Под чужим небом | страница 57



— Мама дома? — спросила она, как будто от этого зависела их судьба.

— Легла отдохнуть.

— Замучилась я с ней.

Вошли в квартиру. Ангелина сбросила плащ, наскоро прибрала разбросанные вещи и занялась примусом. Таров украдкой посматривал на нее, отыскивая милые сердцу черты в этой полногрудой женщине с сильными бедрами. Лицо мало изменилось. Только на веках обозначилась прозрачная синева и прожилки, да лучики морщин вокруг глаз и в уголках губ.

Ангелина накрыла стол, пригласила Ермака. Занимаясь домашними делами, она старалась не встречаться с ним взглядом.

— Ну, рассказывай, где пропадал? Почему не писал столько лет? — спросила Ангелина, когда они уселись за стол друг против друга.

— Был я в далеких краях, откуда писать не полагается, — начал Ермак Дионисович. В Москве он советовался с Асояном. Тот сказал, что Таров может открыться перед женою, если верит ей. «Разумеется, о содержании работы говорить нельзя», — предупредил Павел Иванович.

— В лагере что ли?

— За границей, в Маньчжурии.

— Как попал туда?

— Служил в белой армии. Помнишь есаула Семенова, который угощал нас в «Метрополе» в день твоего рождения? Он стал атаманом казачьих войск, вот у него я и служил, с ним за кордон ушел. Сейчас многие возвращаются на родину. Вины за мною нет — и мне разрешили...

— А я-то с ума сходила. Куда только ни писала, отовсюду отвечали: сведений не имеется. В двадцать втором году ездила в Верхнеудинск и там ничего не нашла. У тебя родных не осталось что ли?
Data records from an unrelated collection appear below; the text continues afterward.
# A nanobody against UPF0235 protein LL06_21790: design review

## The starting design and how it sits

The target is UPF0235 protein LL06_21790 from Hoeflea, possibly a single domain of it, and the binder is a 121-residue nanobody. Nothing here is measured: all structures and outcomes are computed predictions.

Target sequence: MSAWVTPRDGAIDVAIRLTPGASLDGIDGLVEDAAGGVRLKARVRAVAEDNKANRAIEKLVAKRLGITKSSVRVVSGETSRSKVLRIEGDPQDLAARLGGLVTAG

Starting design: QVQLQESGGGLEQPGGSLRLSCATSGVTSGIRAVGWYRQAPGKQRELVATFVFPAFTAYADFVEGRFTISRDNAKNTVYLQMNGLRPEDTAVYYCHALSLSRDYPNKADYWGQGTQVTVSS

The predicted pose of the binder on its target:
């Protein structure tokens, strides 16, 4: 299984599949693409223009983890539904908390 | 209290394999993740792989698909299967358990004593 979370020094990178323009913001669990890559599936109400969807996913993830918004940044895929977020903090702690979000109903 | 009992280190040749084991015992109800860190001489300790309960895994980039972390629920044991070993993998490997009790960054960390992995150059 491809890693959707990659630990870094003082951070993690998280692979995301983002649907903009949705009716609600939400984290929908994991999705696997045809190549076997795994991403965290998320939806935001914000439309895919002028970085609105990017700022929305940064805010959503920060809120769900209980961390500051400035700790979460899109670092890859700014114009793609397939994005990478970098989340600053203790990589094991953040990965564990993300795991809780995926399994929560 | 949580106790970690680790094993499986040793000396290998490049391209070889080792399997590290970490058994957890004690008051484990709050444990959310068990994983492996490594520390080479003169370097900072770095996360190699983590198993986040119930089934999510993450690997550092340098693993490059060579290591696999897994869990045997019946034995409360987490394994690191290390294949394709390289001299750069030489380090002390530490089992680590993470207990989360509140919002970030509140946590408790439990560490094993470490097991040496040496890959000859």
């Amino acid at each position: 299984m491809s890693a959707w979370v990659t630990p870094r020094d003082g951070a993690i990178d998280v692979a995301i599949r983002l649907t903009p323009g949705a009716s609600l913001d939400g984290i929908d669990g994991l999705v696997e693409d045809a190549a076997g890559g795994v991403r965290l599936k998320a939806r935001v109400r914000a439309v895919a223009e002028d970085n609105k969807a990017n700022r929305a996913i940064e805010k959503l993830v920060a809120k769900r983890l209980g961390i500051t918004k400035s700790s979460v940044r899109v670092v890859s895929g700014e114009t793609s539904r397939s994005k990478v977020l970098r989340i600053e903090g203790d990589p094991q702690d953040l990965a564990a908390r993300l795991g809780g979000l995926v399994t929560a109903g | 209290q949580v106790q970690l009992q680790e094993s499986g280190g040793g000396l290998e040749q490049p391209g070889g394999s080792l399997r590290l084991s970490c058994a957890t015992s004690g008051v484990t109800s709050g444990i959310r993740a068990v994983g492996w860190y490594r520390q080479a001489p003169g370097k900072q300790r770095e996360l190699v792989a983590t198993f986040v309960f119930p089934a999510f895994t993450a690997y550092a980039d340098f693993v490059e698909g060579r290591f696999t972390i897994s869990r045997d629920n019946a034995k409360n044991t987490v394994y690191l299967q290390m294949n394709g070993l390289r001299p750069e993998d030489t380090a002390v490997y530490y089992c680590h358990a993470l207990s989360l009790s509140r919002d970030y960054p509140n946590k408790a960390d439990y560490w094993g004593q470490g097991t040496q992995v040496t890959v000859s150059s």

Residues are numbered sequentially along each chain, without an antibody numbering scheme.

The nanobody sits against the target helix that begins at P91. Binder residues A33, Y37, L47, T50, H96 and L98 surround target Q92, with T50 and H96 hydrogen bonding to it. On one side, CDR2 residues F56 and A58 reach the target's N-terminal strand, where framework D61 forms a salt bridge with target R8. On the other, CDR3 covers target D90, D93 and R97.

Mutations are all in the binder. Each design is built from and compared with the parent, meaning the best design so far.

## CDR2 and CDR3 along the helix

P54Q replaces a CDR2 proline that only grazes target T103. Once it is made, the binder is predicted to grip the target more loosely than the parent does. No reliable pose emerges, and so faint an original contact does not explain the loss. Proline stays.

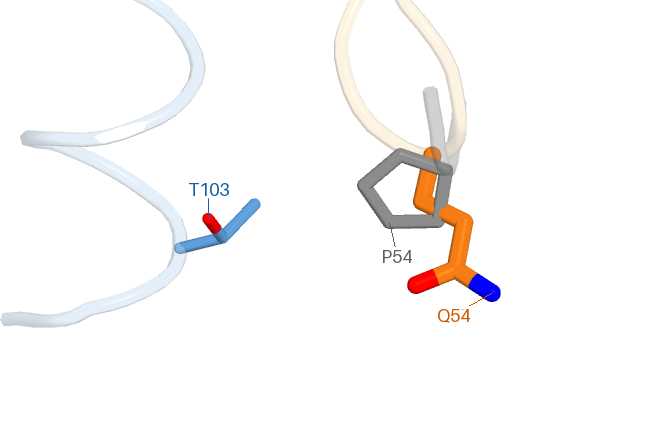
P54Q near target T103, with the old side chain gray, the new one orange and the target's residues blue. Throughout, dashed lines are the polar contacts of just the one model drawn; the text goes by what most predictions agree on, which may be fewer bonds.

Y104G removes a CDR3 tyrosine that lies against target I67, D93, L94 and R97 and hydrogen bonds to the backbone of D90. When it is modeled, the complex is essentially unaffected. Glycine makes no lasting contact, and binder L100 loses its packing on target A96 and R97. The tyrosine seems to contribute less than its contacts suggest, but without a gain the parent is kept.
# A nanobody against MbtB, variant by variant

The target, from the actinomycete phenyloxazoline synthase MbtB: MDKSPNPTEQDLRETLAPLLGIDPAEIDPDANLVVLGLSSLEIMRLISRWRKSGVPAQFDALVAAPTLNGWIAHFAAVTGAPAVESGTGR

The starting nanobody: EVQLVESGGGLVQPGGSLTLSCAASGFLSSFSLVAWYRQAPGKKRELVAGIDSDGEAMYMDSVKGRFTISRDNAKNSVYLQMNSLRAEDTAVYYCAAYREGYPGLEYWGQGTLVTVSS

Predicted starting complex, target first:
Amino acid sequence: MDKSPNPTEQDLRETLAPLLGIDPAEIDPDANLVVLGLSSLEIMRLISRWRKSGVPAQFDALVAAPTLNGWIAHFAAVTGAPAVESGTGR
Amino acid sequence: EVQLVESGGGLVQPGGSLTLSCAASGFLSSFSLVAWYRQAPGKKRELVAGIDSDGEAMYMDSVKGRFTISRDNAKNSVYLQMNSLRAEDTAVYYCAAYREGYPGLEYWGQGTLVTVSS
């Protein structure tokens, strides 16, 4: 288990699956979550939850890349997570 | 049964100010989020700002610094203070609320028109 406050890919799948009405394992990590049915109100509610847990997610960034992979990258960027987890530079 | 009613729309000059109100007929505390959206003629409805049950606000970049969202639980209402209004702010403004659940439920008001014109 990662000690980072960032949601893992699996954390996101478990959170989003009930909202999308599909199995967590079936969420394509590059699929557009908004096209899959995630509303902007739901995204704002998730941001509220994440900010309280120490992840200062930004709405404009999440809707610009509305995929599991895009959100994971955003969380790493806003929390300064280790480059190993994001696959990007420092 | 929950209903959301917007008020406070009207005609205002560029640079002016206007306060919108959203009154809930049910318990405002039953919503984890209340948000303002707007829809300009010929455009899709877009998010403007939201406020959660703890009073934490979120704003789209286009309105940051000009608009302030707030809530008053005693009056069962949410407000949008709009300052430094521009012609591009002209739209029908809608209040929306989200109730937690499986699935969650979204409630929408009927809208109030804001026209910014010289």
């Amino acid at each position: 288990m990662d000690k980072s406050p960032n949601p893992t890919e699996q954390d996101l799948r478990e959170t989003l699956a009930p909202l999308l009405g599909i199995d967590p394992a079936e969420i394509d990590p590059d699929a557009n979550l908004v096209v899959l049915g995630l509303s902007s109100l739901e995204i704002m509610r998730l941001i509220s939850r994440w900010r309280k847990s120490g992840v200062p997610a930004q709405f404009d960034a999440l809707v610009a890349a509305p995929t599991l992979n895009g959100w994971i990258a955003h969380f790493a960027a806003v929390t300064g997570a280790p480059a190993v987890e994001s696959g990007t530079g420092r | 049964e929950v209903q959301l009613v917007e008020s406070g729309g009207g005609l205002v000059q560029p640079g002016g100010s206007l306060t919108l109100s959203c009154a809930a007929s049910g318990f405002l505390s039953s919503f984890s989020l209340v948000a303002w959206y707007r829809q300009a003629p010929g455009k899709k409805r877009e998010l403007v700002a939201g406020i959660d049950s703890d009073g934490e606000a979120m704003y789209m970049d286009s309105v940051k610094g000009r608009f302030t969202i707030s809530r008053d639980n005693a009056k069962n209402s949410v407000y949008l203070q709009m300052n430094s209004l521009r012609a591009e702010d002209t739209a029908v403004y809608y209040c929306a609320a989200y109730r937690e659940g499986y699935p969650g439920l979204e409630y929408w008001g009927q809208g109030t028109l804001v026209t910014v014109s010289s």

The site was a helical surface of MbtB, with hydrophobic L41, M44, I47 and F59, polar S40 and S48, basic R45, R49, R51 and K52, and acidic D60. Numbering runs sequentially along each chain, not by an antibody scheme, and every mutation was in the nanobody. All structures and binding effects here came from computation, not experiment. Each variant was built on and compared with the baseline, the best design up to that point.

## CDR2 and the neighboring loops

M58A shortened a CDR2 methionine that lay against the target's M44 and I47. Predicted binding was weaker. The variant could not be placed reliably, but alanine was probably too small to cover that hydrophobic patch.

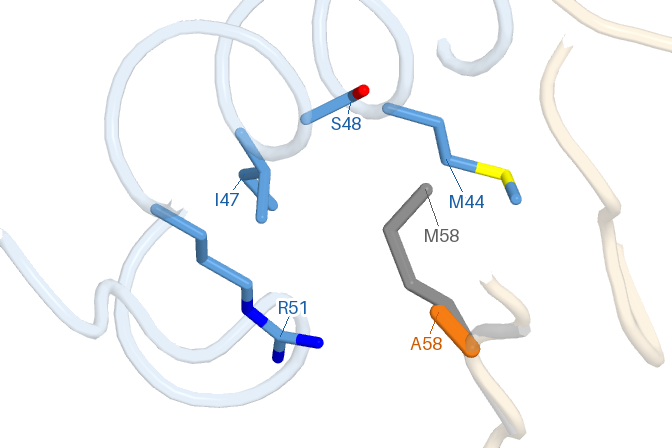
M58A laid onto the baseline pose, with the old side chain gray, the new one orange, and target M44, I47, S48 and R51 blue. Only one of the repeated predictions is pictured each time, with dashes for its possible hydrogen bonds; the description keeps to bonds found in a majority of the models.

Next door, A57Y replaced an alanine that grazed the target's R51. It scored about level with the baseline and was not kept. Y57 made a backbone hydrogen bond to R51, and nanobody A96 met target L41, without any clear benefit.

— Тетка живет там, по мужу Бурдукова она, братьев и сестер у меня нет, я говорил тебе.

— Как там жил?

— Великий Данте писал так: «И горек чужой хлеб и тяжелы ступени чужого крыльца».

— Чего же ты раньше не возвращался?

— Это не простое дело. Сейчас возвращаются наши люди, работавшие на КВЖД, вот и я за компанию с ними. — С такой легендой Таров вернулся на родину и не хотел искать другого объяснения: он пока не знал, как сложатся отношения с Ангелиной. — Ну а ты как жила?

— Я думаю, мама успела доложить тебе, — не то осуждающе, не то с грустной усмешкой проговорила она. — Жить надо...

Ангелина откровенно рассказала о своей нелегкой жизни, плакала. Откровенность и слезы подкупили Тарова. Ему подумалось, что любовь жива, что ее можно воскресить, влить в нее новые силы. Он остался у жены.

Проходили дни, недели, и Ермак Дионисович все больше убеждался в своей ошибке. Любовь ушла, остались воспоминания о ней, которые он принял за самую любовь, и еще — жалость.